The Internal Revenue Service is expert at determining the value of estate property at its highest point, particularly illiquid estate property like closely held businesses and real estate. It is not unusual for the IRS to try to value illiquid property as of time of death (or, when permitted, at an alternative date) as though the property is easily salable on the open market. If, in fact, there is a shallow market for such property, a dispute often arises between the IRS and the estate over the actual value to ascribe for purposes of levying the estate taxes.

This lack of accord over the value of estate assets often requires appraisals that can escalate the property value over what the actual value is when a sale takes place.

Moreover, the IRS expects to be paid promptly. This is often difficult when large portions of the estate are illiquid and will take a considerable amount of time to convert to cash. This is exacerbated if the family desires to retain the illiquid asset.

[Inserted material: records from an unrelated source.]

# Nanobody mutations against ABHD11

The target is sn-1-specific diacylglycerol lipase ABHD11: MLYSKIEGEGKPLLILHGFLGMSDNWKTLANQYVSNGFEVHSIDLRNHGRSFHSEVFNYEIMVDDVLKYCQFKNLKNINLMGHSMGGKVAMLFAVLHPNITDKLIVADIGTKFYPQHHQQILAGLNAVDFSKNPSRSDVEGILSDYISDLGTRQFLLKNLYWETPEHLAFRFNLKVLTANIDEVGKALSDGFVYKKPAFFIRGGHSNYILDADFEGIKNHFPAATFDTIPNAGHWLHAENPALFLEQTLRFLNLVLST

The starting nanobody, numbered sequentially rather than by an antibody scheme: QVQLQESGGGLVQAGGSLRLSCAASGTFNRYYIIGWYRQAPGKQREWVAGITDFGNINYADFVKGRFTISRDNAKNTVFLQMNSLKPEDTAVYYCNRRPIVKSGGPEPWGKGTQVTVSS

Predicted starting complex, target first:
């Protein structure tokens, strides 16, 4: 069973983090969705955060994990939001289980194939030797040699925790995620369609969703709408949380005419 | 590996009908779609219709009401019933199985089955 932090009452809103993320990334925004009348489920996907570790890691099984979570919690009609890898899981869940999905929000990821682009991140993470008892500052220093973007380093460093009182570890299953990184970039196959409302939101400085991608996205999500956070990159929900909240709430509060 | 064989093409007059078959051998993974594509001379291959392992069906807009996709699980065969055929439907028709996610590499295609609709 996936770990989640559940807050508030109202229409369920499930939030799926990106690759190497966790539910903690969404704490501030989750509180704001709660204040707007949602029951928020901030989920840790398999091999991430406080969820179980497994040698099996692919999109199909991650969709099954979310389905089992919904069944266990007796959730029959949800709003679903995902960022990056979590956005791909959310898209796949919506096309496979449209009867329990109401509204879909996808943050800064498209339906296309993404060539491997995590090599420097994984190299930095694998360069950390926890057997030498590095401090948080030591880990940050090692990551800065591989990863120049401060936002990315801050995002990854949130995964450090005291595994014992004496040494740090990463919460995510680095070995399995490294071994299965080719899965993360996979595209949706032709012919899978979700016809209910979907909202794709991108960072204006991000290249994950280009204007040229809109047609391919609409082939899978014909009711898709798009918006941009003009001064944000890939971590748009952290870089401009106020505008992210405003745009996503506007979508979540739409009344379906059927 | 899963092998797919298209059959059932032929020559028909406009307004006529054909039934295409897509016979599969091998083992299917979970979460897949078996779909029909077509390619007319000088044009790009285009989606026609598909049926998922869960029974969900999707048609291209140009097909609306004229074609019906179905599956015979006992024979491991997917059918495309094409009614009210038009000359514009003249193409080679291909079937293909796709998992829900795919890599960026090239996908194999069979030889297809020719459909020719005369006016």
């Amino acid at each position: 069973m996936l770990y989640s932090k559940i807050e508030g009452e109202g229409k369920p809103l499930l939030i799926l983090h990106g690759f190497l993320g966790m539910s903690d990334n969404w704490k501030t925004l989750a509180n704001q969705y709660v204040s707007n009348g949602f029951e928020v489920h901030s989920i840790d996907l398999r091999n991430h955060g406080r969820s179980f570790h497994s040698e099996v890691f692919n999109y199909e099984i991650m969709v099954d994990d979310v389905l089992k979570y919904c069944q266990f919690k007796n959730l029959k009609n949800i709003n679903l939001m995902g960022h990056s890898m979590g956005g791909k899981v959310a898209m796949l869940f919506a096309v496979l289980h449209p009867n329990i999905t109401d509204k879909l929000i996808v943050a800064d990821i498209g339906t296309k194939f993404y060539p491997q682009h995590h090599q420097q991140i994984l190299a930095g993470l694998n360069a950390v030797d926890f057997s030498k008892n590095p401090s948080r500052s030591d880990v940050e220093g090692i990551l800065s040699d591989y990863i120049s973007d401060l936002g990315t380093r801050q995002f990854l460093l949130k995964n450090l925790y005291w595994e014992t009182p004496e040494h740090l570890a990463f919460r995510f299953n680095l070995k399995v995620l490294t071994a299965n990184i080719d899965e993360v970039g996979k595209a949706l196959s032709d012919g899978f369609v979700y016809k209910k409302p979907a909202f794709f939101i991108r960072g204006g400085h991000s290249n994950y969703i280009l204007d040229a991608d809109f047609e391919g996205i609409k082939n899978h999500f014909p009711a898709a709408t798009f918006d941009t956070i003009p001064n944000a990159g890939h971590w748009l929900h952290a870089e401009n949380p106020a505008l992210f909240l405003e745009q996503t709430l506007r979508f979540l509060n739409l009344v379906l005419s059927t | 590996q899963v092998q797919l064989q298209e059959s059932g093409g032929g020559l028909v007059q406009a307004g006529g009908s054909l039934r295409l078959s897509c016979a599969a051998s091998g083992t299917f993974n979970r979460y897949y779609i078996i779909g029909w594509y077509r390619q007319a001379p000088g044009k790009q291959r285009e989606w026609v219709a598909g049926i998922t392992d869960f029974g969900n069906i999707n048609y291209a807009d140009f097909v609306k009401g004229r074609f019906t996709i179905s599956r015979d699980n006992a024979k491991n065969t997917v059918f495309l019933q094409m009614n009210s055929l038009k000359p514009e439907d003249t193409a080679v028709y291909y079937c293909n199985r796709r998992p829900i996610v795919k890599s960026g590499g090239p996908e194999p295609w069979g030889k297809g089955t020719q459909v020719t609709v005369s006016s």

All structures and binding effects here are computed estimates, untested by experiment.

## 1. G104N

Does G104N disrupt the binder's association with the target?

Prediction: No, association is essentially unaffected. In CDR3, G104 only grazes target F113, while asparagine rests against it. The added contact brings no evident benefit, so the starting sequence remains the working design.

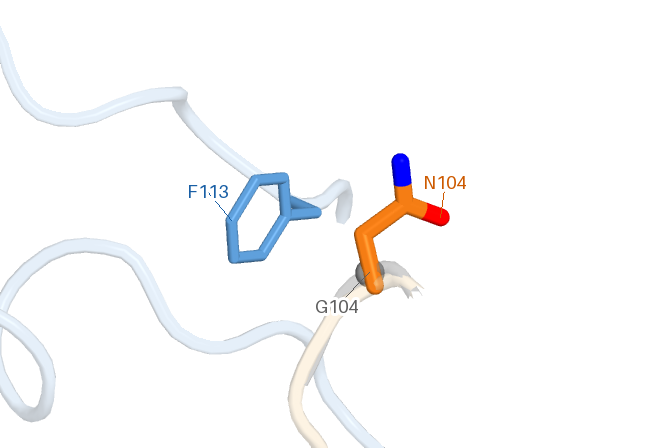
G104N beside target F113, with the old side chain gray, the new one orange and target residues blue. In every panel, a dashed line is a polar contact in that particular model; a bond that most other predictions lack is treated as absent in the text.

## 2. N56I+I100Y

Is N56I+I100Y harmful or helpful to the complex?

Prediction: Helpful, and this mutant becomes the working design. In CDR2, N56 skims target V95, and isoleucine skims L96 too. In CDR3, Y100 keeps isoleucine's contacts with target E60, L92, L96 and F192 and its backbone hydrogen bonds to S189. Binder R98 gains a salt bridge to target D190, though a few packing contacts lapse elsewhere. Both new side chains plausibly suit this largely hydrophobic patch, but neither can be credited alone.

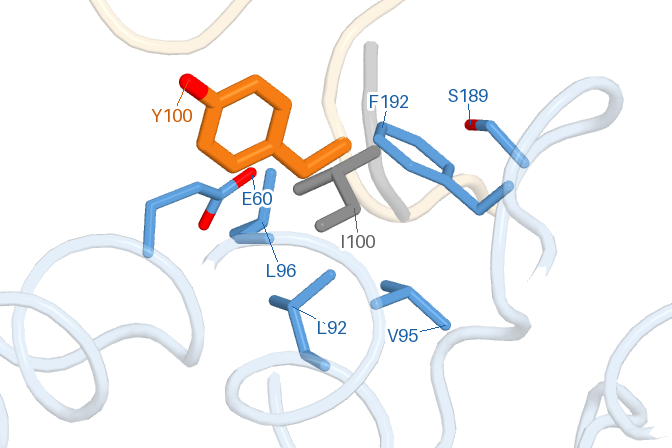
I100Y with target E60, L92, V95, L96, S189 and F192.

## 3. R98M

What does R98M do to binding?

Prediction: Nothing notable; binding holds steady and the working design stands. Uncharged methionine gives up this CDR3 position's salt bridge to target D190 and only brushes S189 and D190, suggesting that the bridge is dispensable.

Thus, the need for a source of liquidity while everything gets sorted out.

Life insurance provides for an income tax-free source of cash to help to pay estate taxes. Although life policies that are owned by a decedent at time of death are includable in the estate for estate tax purposes, most planners can use methods to avoid such ownership by the person or persons most likely to die the soonest.

Obviously, the time to figure all this out and to implement the life policies and the trusts and other mechanisms necessary to minimize the estate taxes that will be owed is long before death becomes imminent.

During the years the estate tax was being reduced with an eye to its eventual demise, many in the insurance industry began to believe that life insurance was no longer a necessary element in estate planning. The current confusion about estate taxes clearly demonstrates that this belief was incorrect.

The past decade is when large amounts of life insurance should have been implemented so that it would be available for future liquidity needs as the estate tax gets put back in place. Then, even if the estate tax should somehow eventually be eliminated, the valuable asset of the life policies would still be available to provide liquidity for other purposes even after affording the necessary liquidity for when the estate taxes were in place.

Life insurance, particularly when used in estate planning, is by nature a long-term undertaking. Therefore, it is necessary to look to the potential for inflation’s ravages against the value of fixed policies.

For this reason, the two of us have always recommended products that provide a hedge against inflation. For the past 25 or so years, that has meant variable universal life with some or all of the underlying investments held in equity investments that provide a hedge against inflation. More recently, indexed life policies have provided an equally valuable protection against the inevitable erosion in purchasing power.

In these times of low interest rates and economic crisis, the inevitability of inflation seems even more pronounced and therefore inflation-protected products are more likely to be necessary in the future. Though neither VUL nor index life policies provide perfect protection against inflation, they can be superior to products having inflation built into their fundamental fabric.

Despite Congressional maneuverings on estate taxes, it’s important to manage in such a manner that unnecessary exposure to estate taxes can be avoided.